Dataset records
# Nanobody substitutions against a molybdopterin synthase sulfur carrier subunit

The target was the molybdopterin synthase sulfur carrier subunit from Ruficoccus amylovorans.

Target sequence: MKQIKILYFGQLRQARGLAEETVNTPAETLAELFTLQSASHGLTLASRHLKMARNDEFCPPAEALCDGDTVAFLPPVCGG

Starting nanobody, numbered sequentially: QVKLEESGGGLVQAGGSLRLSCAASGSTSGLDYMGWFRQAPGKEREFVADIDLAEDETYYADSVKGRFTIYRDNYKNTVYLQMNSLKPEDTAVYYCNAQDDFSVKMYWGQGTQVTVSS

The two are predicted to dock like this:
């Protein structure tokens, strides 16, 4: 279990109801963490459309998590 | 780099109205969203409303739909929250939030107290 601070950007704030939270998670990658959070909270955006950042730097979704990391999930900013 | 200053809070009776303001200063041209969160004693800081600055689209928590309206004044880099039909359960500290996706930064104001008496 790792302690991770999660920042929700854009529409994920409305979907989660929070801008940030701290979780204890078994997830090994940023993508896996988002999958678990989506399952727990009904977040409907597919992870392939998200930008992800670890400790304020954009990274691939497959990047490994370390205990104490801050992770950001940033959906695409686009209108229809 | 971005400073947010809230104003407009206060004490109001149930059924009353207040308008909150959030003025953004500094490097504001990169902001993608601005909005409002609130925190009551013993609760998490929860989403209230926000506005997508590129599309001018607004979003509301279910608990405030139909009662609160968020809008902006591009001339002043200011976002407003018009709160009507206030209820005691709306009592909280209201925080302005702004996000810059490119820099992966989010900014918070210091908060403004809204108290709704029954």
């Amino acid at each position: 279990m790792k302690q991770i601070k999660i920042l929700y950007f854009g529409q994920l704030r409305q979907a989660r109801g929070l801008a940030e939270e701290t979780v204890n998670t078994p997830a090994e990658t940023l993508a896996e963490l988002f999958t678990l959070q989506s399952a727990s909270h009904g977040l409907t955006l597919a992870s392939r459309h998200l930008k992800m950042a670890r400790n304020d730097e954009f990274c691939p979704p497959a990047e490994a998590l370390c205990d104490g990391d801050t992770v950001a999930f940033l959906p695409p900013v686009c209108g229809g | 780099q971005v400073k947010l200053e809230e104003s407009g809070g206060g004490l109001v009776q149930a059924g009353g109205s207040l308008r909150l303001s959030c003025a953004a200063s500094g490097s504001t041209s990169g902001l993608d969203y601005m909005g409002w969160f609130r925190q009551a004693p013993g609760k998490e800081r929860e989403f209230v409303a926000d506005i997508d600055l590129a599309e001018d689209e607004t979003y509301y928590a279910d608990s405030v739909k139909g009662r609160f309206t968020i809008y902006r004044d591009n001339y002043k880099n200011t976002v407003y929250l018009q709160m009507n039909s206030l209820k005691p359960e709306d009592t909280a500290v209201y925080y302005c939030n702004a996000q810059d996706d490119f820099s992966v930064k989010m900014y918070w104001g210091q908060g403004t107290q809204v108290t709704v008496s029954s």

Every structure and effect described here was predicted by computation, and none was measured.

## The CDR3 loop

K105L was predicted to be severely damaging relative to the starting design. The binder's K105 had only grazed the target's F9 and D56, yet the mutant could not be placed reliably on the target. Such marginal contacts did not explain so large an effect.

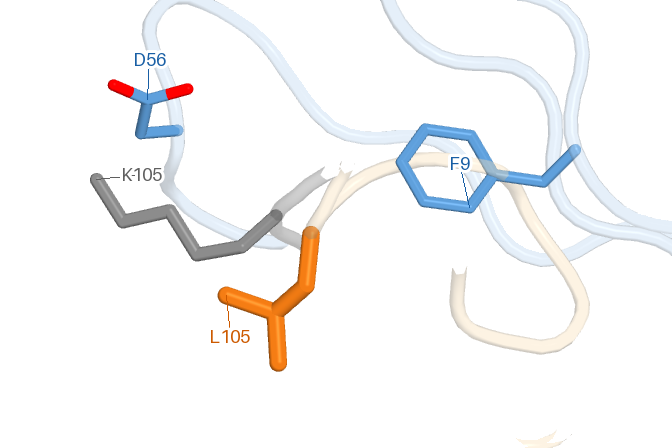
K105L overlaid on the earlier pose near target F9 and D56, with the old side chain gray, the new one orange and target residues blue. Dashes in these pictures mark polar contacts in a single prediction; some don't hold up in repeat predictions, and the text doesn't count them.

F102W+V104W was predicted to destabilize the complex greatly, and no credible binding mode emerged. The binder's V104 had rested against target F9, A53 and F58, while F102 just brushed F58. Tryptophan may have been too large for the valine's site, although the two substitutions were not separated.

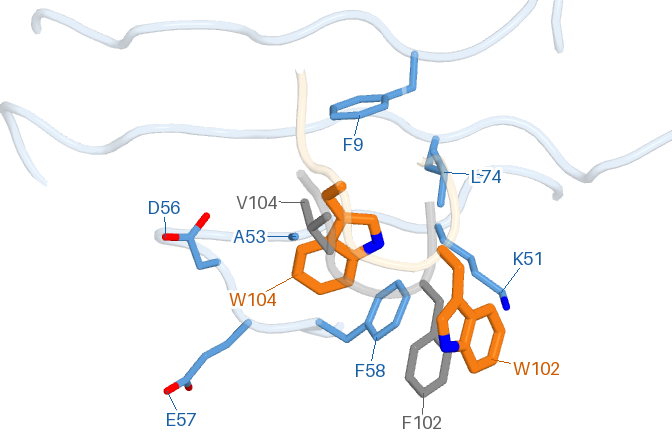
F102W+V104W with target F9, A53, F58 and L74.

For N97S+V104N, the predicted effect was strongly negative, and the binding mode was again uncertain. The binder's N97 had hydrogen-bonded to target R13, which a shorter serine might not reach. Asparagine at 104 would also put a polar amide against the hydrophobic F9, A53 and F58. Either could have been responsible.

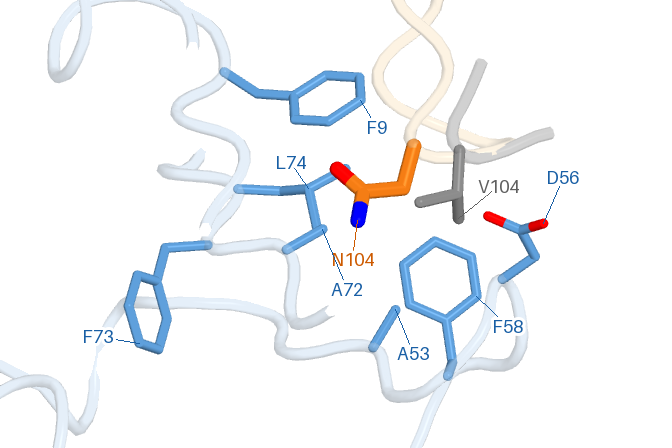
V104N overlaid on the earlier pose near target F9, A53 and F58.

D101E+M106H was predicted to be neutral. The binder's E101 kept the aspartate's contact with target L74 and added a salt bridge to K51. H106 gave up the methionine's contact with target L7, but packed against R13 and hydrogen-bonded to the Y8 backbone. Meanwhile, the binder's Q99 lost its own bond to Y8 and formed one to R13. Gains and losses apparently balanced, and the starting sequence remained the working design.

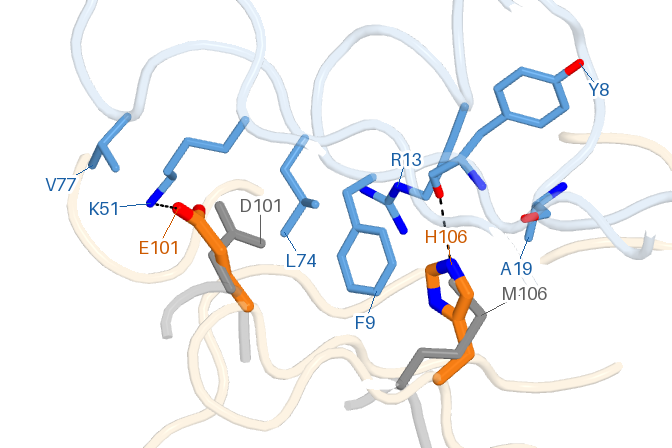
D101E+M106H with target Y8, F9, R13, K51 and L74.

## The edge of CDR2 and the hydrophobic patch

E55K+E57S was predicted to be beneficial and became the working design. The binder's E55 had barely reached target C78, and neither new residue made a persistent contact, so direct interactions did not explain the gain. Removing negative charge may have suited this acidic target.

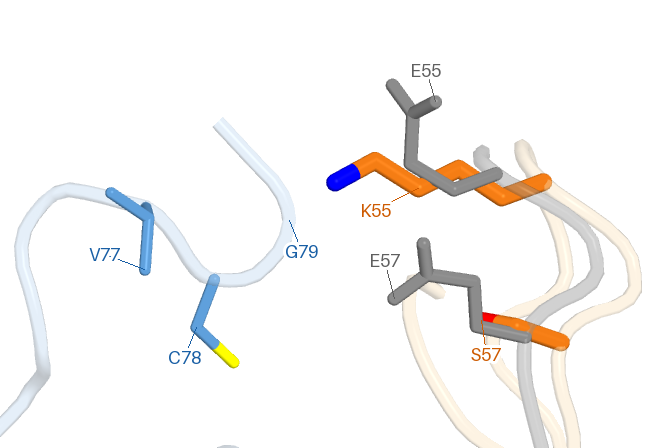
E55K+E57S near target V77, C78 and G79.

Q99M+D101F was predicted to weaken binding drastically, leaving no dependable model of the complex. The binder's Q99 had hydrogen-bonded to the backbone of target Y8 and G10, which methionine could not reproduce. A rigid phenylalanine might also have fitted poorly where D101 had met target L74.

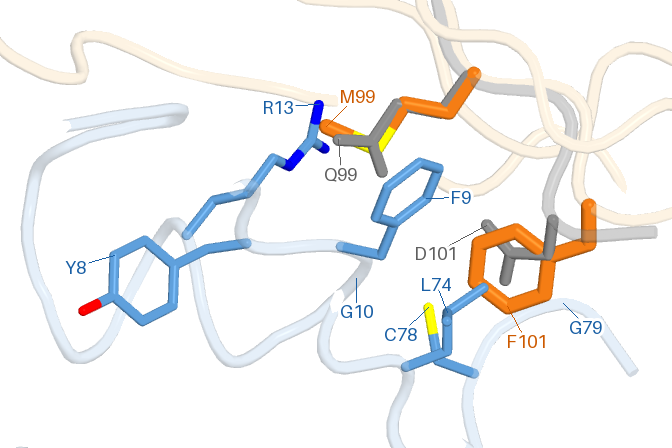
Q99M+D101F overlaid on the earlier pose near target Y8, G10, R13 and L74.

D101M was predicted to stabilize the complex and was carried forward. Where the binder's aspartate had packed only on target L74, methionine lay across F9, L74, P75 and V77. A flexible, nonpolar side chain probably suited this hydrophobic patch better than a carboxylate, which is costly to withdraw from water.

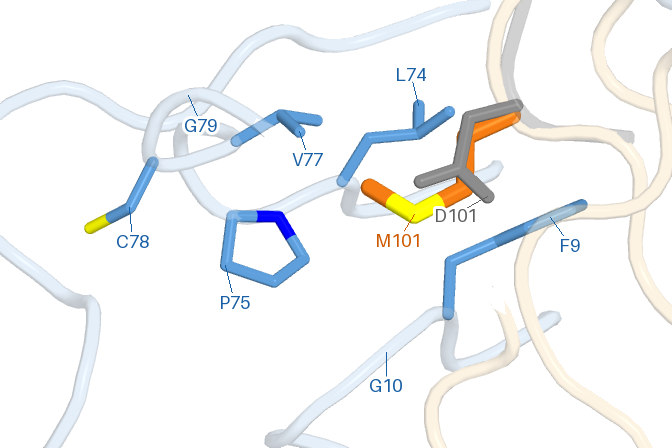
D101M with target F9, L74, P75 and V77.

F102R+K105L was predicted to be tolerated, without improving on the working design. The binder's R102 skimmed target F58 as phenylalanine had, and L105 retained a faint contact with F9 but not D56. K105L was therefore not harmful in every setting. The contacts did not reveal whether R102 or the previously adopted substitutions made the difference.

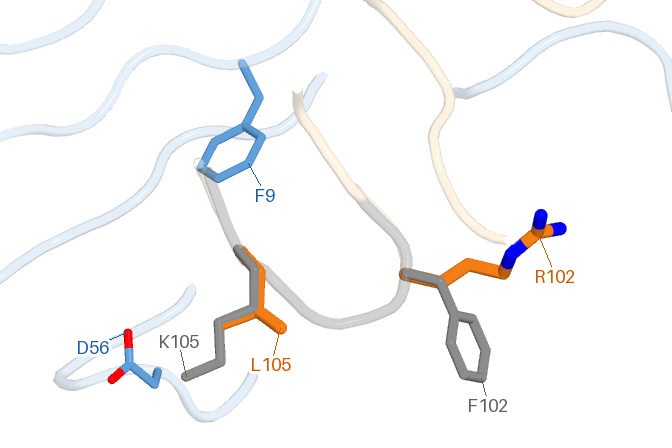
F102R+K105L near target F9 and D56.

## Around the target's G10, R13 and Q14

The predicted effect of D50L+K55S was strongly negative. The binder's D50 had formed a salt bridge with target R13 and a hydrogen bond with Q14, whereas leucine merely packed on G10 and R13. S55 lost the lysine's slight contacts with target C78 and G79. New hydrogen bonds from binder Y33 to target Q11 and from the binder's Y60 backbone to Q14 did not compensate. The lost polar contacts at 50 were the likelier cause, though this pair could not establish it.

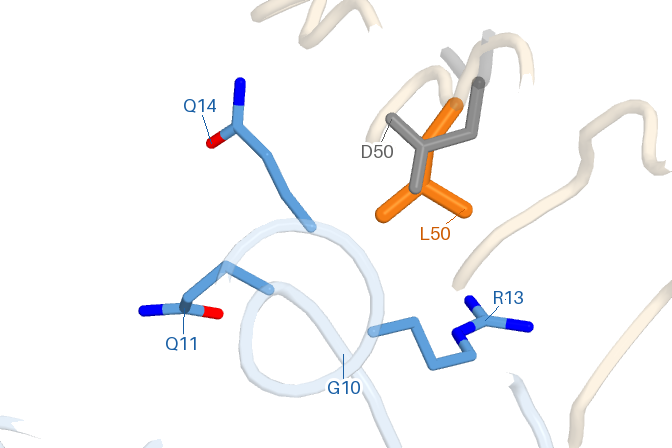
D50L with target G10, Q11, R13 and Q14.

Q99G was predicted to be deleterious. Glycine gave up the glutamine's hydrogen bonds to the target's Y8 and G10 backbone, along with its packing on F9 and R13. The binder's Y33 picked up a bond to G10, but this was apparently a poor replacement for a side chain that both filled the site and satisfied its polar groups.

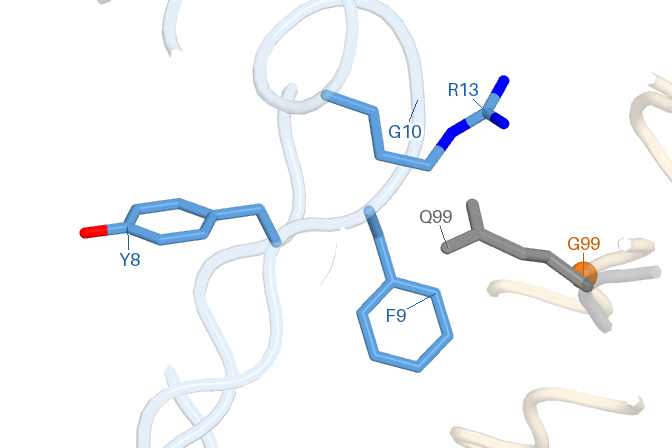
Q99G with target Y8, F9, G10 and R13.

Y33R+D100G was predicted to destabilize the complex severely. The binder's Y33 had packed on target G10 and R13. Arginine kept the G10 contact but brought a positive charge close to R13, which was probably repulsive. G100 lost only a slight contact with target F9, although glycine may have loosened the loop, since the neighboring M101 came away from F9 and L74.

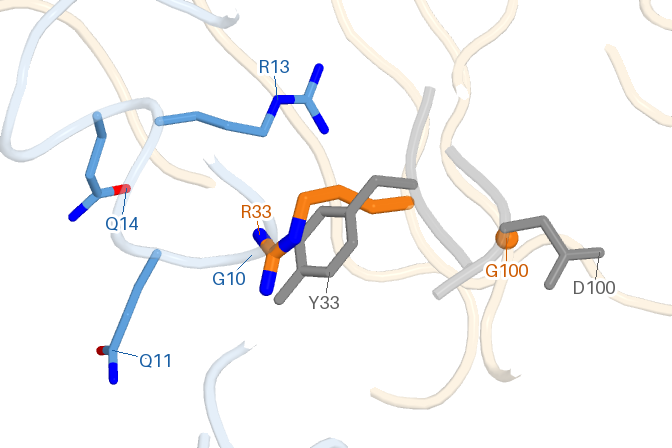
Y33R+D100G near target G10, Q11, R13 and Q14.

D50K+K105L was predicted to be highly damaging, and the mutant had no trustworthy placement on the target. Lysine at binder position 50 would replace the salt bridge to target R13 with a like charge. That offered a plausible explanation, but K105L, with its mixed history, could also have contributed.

**ASSIGNMENT:**
Where a line in the records above contains the word "made", copy that line.

**ANSWER SPACE:**
E55K+E57S was predicted to be beneficial and became the working design. The binder's E55 had barely reached target C78, and neither new residue made a persistent contact, so direct interactions did not explain the gain. Removing negative charge may have suited this acidic target.
F102R+K105L was predicted to be tolerated, without improving on the working design. The binder's R102 skimmed target F58 as phenylalanine had, and L105 retained a faint contact with F9 but not D56. K105L was therefore not harmful in every setting. The contacts did not reveal whether R102 or the previously adopted substitutions made the difference.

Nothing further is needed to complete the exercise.